駱賓王聞言,眸子一亮,當下拱手道,“敢不從命。”
羅雲生見這年輕的學子,不知道到底是真的駱賓王,笑著說道:“本使離開長安已經有一段時間,對家鄉甚是思念,你便以長安為題,寫首詩吧。”
駱賓王低頭思索了幾秒,便開口唱到:“山河千裏國,城闕九重門。”
羅雲生眉頭微微一皺,“沒背過,不知道好不好。”
見羅雲生微微皺眉,駱賓王以為自己做的不好,當下連連高聲唱到:“不睹皇居壯,安知天子尊。皇居帝裏崤函穀,鶉野龍山侯甸服。”
“好了,這次某知道了。”羅雲生點點頭,“先前跟魏征、褚亮這幫文人天天泡在一起,又有後代的唐詩三百首諸多記得起來的名篇打底,確實知道這是偏好詩,尤其是很多字自己明明認識,但是連起來卻不知道意思的時候。”

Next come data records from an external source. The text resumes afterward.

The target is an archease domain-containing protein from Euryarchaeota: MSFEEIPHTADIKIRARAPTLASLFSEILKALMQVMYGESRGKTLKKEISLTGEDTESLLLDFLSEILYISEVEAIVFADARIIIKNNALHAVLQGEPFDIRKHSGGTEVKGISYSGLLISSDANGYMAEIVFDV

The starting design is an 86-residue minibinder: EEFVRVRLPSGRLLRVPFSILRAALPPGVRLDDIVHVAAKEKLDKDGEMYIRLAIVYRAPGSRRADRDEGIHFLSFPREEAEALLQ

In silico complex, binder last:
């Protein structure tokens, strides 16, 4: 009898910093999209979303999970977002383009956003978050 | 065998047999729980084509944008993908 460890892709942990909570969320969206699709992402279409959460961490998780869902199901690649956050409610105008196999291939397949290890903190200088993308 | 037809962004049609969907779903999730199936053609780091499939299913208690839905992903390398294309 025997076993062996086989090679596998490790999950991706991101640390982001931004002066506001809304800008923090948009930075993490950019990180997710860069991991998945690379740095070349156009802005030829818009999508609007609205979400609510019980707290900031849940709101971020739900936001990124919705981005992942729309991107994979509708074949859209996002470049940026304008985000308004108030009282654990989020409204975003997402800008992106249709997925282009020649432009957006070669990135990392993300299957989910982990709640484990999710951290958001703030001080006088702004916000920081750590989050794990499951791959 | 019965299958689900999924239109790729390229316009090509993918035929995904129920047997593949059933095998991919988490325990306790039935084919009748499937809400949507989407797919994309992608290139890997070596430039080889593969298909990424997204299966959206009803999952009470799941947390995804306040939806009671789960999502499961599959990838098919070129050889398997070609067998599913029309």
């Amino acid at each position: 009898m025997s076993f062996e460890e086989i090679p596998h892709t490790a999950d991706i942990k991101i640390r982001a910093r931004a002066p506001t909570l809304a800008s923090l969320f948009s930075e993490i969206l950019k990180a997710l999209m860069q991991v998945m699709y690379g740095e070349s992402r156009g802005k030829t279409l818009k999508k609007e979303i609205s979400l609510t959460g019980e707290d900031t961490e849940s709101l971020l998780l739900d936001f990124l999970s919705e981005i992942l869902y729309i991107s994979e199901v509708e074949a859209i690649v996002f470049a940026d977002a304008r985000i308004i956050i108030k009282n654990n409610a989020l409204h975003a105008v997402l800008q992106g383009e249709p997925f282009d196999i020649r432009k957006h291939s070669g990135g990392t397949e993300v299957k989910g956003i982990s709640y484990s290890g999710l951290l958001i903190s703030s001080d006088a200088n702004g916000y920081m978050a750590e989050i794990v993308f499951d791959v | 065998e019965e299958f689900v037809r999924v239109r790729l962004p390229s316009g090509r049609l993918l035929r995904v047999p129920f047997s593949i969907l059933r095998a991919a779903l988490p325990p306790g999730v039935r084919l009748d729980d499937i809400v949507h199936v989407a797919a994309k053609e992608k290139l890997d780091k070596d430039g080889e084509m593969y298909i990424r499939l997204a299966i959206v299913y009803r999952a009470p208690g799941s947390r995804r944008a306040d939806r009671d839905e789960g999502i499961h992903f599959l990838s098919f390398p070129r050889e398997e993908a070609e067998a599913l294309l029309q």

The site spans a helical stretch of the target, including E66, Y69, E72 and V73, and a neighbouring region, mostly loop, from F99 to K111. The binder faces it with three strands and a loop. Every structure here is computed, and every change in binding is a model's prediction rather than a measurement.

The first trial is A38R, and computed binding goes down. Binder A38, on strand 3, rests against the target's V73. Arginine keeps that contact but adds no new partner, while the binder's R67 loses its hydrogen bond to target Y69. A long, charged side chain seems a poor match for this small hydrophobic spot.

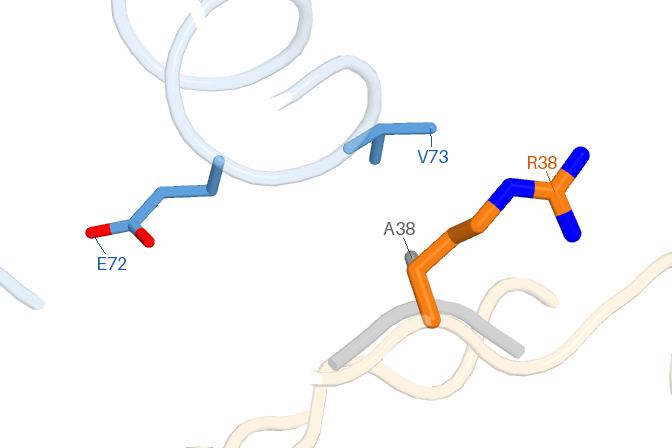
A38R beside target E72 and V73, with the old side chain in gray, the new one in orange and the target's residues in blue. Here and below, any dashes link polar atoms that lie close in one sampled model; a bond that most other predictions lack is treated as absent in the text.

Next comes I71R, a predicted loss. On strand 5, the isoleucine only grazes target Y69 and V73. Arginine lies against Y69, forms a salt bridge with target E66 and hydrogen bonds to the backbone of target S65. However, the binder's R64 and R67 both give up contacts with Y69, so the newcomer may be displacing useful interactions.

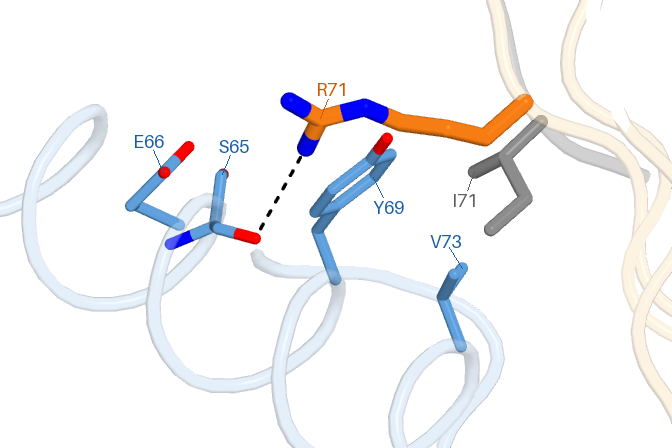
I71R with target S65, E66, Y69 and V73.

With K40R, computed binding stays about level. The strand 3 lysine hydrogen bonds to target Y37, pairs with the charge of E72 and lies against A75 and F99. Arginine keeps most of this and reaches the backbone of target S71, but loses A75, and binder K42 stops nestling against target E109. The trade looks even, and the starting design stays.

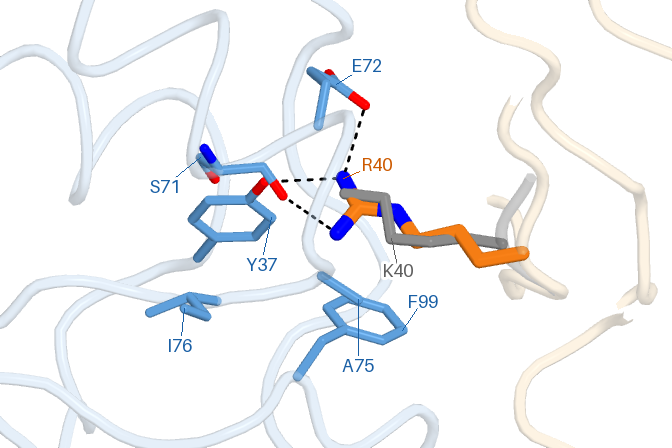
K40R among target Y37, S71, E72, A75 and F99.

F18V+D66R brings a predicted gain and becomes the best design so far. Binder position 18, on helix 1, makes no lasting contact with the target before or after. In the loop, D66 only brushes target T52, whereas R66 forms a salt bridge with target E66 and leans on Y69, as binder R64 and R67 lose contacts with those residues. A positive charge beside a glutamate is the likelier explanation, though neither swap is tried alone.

當駱賓王唱到:“五緯連影集星躔,八水分流橫地軸。秦塞重關一百二,漢家離宮三十六。”
羅雲生忽然感覺眼前忽然開闊起來,壯闊瑰麗的長安城就這麽出現在自己眼前。
見羅雲生眼神中發出亮光,駱賓王心中終於有了些許得意,但是卻不敢耽擱,能不能成,再此一舉,當下繼續道:“桂殿嶔岑對玉樓,椒房窈窕連金屋。三條九陌麗城隈,萬戶千門平旦開。複道斜通鳷鵲觀,交衢直指鳳凰台。”
其聲高昂激烈,其狀萬分豪情。
羅雲生聽得都有些癡了,喃喃道:“這裏是粗俗之地,還是不要唱這首詩了,本使知道你腹有乾坤了。”
說著看著抽抽搭搭的尉遲寶林道:“憨貨,見到有本事的人,你不替為師開心,你哭什麽?”

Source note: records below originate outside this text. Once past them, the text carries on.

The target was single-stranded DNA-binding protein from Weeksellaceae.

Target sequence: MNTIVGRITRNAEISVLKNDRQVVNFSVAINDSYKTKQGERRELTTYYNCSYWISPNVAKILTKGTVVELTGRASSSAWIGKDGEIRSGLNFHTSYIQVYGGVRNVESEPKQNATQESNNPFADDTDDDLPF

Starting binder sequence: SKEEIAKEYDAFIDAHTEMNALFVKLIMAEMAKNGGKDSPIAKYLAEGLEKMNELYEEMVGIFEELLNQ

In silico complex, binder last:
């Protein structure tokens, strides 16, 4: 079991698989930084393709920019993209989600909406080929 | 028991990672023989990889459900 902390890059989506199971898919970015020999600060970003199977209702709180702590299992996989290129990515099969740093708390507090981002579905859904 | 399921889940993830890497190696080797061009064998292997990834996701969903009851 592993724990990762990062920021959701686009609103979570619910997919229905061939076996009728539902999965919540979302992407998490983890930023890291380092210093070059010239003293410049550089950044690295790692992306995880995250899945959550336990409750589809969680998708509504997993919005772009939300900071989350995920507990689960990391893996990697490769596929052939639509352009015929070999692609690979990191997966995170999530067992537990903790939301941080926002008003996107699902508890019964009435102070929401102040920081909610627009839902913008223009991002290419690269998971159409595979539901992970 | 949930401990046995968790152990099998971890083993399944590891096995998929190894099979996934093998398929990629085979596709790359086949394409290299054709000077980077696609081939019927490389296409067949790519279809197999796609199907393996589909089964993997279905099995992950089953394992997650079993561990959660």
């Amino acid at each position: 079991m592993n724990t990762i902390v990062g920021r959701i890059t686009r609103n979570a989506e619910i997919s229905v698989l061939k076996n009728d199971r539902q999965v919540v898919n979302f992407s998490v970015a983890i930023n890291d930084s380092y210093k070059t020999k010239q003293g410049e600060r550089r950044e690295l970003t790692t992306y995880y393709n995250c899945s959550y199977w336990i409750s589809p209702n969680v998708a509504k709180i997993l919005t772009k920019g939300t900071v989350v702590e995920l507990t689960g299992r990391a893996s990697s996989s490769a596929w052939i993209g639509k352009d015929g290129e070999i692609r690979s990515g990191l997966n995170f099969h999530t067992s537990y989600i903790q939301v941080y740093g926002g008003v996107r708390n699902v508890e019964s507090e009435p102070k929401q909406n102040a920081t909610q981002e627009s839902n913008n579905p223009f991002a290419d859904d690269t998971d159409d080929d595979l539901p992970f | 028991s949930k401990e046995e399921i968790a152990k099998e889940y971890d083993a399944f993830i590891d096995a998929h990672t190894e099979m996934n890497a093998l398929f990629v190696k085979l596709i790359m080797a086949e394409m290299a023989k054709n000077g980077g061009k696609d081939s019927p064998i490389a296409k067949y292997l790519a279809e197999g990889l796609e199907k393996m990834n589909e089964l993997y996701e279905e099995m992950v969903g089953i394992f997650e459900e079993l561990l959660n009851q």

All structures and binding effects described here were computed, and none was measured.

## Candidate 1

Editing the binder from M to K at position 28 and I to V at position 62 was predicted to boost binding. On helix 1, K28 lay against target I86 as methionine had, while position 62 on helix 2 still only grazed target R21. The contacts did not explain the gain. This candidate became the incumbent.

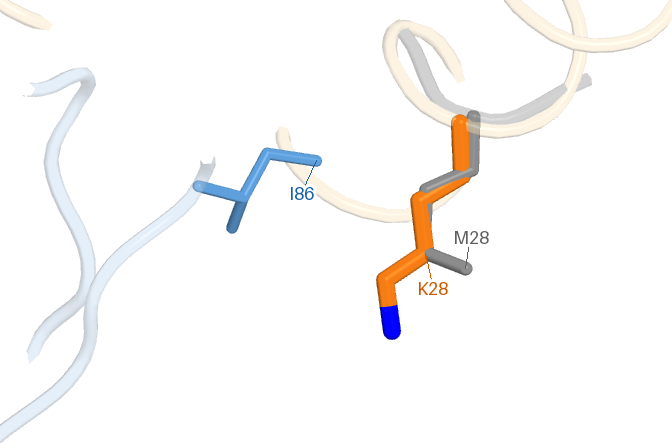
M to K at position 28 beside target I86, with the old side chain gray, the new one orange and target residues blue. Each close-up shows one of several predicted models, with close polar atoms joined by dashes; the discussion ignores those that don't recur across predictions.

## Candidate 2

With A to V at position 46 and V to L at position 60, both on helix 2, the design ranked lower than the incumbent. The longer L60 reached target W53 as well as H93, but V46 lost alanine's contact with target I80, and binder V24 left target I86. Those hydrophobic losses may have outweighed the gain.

卻見尉遲寶林,用袖口擦了擦眼角的淚水,顫聲道:“今日聽這位學子吟誦長安,方知大唐的長安何其壯麗,一時間竟然想家想的心痛,老師,徒兒不該播弄是非,徒兒知錯了。”
羅雲生上拉住了駱賓王的手,笑著說道:“今日得賓王,算是替聖人尋到了喉舌了,今日你暫且住在我帳下,替陛下駁斥那些豪強流言,待歸長安之日,本使定使你甘露殿唱名。”